/---

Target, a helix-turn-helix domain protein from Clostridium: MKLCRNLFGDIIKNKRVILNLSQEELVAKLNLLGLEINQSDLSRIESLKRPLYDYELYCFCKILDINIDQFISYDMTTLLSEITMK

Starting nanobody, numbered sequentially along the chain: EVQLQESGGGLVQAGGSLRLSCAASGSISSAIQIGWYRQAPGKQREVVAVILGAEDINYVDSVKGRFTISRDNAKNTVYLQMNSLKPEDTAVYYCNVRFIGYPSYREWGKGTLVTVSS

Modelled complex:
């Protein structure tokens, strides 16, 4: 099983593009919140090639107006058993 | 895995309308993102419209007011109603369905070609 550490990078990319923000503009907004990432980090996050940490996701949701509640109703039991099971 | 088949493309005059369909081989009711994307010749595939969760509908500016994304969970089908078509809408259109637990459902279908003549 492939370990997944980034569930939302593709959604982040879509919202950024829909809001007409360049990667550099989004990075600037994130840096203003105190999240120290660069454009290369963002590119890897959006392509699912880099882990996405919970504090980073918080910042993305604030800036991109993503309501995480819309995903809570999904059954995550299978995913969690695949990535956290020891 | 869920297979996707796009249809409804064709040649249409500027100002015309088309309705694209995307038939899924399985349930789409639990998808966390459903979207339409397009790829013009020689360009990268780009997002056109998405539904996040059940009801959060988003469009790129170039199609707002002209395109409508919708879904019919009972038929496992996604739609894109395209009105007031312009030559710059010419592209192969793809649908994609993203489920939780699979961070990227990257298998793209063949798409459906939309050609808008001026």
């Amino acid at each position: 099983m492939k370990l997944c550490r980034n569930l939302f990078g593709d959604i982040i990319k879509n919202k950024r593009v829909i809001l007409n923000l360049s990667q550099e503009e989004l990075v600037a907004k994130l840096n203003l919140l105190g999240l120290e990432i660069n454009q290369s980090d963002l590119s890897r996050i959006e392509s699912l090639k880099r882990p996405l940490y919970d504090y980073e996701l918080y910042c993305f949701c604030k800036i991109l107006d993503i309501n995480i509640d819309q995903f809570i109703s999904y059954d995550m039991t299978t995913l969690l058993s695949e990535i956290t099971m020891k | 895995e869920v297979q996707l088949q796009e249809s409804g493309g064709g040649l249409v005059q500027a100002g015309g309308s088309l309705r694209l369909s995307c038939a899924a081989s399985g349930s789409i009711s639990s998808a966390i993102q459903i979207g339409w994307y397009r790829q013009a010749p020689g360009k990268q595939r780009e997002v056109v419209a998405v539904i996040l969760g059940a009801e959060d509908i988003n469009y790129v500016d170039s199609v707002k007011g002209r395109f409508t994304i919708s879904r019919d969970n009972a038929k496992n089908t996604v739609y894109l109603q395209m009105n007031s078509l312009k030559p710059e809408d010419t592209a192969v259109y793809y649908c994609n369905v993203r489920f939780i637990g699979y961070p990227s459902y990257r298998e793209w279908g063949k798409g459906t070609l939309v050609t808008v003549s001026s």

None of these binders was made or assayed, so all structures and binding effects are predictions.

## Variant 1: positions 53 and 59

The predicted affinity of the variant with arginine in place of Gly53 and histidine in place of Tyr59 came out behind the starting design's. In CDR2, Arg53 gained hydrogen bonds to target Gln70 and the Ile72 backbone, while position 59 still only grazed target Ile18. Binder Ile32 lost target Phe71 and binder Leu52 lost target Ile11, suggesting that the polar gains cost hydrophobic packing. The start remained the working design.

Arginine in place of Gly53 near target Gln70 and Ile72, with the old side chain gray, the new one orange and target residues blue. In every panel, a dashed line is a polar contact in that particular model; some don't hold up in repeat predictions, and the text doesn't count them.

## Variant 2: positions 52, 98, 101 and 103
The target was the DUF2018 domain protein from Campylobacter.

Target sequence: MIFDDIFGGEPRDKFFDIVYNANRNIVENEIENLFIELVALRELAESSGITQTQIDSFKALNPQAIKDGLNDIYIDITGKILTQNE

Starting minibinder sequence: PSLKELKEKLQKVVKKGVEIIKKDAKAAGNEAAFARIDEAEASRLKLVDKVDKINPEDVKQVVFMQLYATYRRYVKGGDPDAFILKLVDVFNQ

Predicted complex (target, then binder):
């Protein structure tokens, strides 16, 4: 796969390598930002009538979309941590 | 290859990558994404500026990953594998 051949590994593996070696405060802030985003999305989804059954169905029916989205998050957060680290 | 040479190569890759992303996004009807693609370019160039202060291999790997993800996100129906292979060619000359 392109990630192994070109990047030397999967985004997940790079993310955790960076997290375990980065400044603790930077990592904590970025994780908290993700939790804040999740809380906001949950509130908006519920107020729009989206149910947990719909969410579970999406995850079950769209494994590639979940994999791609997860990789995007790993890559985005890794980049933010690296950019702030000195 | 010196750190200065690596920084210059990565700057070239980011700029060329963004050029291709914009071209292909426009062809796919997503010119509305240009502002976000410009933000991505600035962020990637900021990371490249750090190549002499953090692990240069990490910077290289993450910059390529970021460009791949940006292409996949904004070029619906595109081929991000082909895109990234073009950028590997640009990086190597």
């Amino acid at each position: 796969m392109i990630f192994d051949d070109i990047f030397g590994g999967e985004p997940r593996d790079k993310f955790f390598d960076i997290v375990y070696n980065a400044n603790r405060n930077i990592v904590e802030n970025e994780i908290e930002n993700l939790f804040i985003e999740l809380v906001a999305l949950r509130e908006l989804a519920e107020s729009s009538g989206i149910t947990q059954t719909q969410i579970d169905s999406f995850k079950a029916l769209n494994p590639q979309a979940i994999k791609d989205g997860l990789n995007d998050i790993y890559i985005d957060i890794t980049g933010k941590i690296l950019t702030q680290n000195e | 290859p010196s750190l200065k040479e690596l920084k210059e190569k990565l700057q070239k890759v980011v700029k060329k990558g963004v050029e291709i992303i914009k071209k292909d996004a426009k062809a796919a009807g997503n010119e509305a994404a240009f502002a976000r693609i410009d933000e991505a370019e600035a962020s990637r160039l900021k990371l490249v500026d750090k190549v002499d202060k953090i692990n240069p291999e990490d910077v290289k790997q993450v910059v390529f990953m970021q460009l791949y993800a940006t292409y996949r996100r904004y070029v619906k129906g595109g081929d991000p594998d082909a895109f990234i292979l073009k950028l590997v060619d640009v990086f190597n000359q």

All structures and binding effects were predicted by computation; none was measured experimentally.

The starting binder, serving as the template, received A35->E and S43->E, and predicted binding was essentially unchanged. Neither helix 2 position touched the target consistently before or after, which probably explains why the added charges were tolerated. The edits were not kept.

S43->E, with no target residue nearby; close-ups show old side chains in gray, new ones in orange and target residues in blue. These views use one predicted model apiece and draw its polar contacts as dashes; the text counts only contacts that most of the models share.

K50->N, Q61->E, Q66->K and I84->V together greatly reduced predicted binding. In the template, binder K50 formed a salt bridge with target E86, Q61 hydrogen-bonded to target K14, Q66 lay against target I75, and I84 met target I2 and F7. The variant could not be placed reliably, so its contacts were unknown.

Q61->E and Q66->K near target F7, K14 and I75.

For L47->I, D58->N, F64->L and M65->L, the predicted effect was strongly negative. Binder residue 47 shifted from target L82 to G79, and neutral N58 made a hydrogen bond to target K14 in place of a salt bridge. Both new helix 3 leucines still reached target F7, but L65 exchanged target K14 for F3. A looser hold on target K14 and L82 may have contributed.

\---

Task objective: Copy out all the entries shown above, character for character.

Answer space:
Target, a helix-turn-helix domain protein from Clostridium: MKLCRNLFGDIIKNKRVILNLSQEELVAKLNLLGLEINQSDLSRIESLKRPLYDYELYCFCKILDINIDQFISYDMTTLLSEITMK

Starting nanobody, numbered sequentially along the chain: EVQLQESGGGLVQAGGSLRLSCAASGSISSAIQIGWYRQAPGKQREVVAVILGAEDINYVDSVKGRFTISRDNAKNTVYLQMNSLKPEDTAVYYCNVRFIGYPSYREWGKGTLVTVSS

Modelled complex:
């Protein structure tokens, strides 16, 4: 099983593009919140090639107006058993 | 895995309308993102419209007011109603369905070609 550490990078990319923000503009907004990432980090996050940490996701949701509640109703039991099971 | 088949493309005059369909081989009711994307010749595939969760509908500016994304969970089908078509809408259109637990459902279908003549 492939370990997944980034569930939302593709959604982040879509919202950024829909809001007409360049990667550099989004990075600037994130840096203003105190999240120290660069454009290369963002590119890897959006392509699912880099882990996405919970504090980073918080910042993305604030800036991109993503309501995480819309995903809570999904059954995550299978995913969690695949990535956290020891 | 869920297979996707796009249809409804064709040649249409500027100002015309088309309705694209995307038939899924399985349930789409639990998808966390459903979207339409397009790829013009020689360009990268780009997002056109998405539904996040059940009801959060988003469009790129170039199609707002002209395109409508919708879904019919009972038929496992996604739609894109395209009105007031312009030559710059010419592209192969793809649908994609993203489920939780699979961070990227990257298998793209063949798409459906939309050609808008001026």
């Amino acid at each position: 099983m492939k370990l997944c550490r980034n569930l939302f990078g593709d959604i982040i990319k879509n919202k950024r593009v829909i809001l007409n923000l360049s990667q550099e503009e989004l990075v600037a907004k994130l840096n203003l919140l105190g999240l120290e990432i660069n454009q290369s980090d963002l590119s890897r996050i959006e392509s699912l090639k880099r882990p996405l940490y919970d504090y980073e996701l918080y910042c993305f949701c604030k800036i991109l107006d993503i309501n995480i509640d819309q995903f809570i109703s999904y059954d995550m039991t299978t995913l969690l058993s695949e990535i956290t099971m020891k | 895995e869920v297979q996707l088949q796009e249809s409804g493309g064709g040649l249409v005059q500027a100002g015309g309308s088309l309705r694209l369909s995307c038939a899924a081989s399985g349930s789409i009711s639990s998808a966390i993102q459903i979207g339409w994307y397009r790829q013009a010749p020689g360009k990268q595939r780009e997002v056109v419209a998405v539904i996040l969760g059940a009801e959060d509908i988003n469009y790129v500016d170039s199609v707002k007011g002209r395109f409508t994304i919708s879904r019919d969970n009972a038929k496992n089908t996604v739609y894109l109603q395209m009105n007031s078509l312009k030559p710059e809408d010419t592209a192969v259109y793809y649908c994609n369905v993203r489920f939780i637990g699979y961070p990227s459902y990257r298998e793209w279908g063949k798409g459906t070609l939309v050609t808008v003549s001026s």

None of these binders was made or assayed, so all structures and binding effects are predictions.

## Variant 1: positions 53 and 59

The predicted affinity of the variant with arginine in place of Gly53 and histidine in place of Tyr59 came out behind the starting design's. In CDR2, Arg53 gained hydrogen bonds to target Gln70 and the Ile72 backbone, while position 59 still only grazed target Ile18. Binder Ile32 lost target Phe71 and binder Leu52 lost target Ile11, suggesting that the polar gains cost hydrophobic packing. The start remained the working design.

Arginine in place of Gly53 near target Gln70 and Ile72, with the old side chain gray, the new one orange and target residues blue. In every panel, a dashed line is a polar contact in that particular model; some don't hold up in repeat predictions, and the text doesn't count them.

## Variant 2: positions 52, 98, 101 and 103
The target was the DUF2018 domain protein from Campylobacter.

Target sequence: MIFDDIFGGEPRDKFFDIVYNANRNIVENEIENLFIELVALRELAESSGITQTQIDSFKALNPQAIKDGLNDIYIDITGKILTQNE

Starting minibinder sequence: PSLKELKEKLQKVVKKGVEIIKKDAKAAGNEAAFARIDEAEASRLKLVDKVDKINPEDVKQVVFMQLYATYRRYVKGGDPDAFILKLVDVFNQ

Predicted complex (target, then binder):
């Protein structure tokens, strides 16, 4: 796969390598930002009538979309941590 | 290859990558994404500026990953594998 051949590994593996070696405060802030985003999305989804059954169905029916989205998050957060680290 | 040479190569890759992303996004009807693609370019160039202060291999790997993800996100129906292979060619000359 392109990630192994070109990047030397999967985004997940790079993310955790960076997290375990980065400044603790930077990592904590970025994780908290993700939790804040999740809380906001949950509130908006519920107020729009989206149910947990719909969410579970999406995850079950769209494994590639979940994999791609997860990789995007790993890559985005890794980049933010690296950019702030000195 | 010196750190200065690596920084210059990565700057070239980011700029060329963004050029291709914009071209292909426009062809796919997503010119509305240009502002976000410009933000991505600035962020990637900021990371490249750090190549002499953090692990240069990490910077290289993450910059390529970021460009791949940006292409996949904004070029619906595109081929991000082909895109990234073009950028590997640009990086190597």
């Amino acid at each position: 796969m392109i990630f192994d051949d070109i990047f030397g590994g999967e985004p997940r593996d790079k993310f955790f390598d960076i997290v375990y070696n980065a400044n603790r405060n930077i990592v904590e802030n970025e994780i908290e930002n993700l939790f804040i985003e999740l809380v906001a999305l949950r509130e908006l989804a519920e107020s729009s009538g989206i149910t947990q059954t719909q969410i579970d169905s999406f995850k079950a029916l769209n494994p590639q979309a979940i994999k791609d989205g997860l990789n995007d998050i790993y890559i985005d957060i890794t980049g933010k941590i690296l950019t702030q680290n000195e | 290859p010196s750190l200065k040479e690596l920084k210059e190569k990565l700057q070239k890759v980011v700029k060329k990558g963004v050029e291709i992303i914009k071209k292909d996004a426009k062809a796919a009807g997503n010119e509305a994404a240009f502002a976000r693609i410009d933000e991505a370019e600035a962020s990637r160039l900021k990371l490249v500026d750090k190549v002499d202060k953090i692990n240069p291999e990490d910077v290289k790997q993450v910059v390529f990953m970021q460009l791949y993800a940006t292409y996949r996100r904004y070029v619906k129906g595109g081929d991000p594998d082909a895109f990234i292979l073009k950028l590997v060619d640009v990086f190597n000359q």

All structures and binding effects were predicted by computation; none was measured experimentally.

The starting binder, serving as the template, received A35->E and S43->E, and predicted binding was essentially unchanged. Neither helix 2 position touched the target consistently before or after, which probably explains why the added charges were tolerated. The edits were not kept.

S43->E, with no target residue nearby; close-ups show old side chains in gray, new ones in orange and target residues in blue. These views use one predicted model apiece and draw its polar contacts as dashes; the text counts only contacts that most of the models share.

K50->N, Q61->E, Q66->K and I84->V together greatly reduced predicted binding. In the template, binder K50 formed a salt bridge with target E86, Q61 hydrogen-bonded to target K14, Q66 lay against target I75, and I84 met target I2 and F7. The variant could not be placed reliably, so its contacts were unknown.

Q61->E and Q66->K near target F7, K14 and I75.

For L47->I, D58->N, F64->L and M65->L, the predicted effect was strongly negative. Binder residue 47 shifted from target L82 to G79, and neutral N58 made a hydrogen bond to target K14 in place of a salt bridge. Both new helix 3 leucines still reached target F7, but L65 exchanged target K14 for F3. A looser hold on target K14 and L82 may have contributed.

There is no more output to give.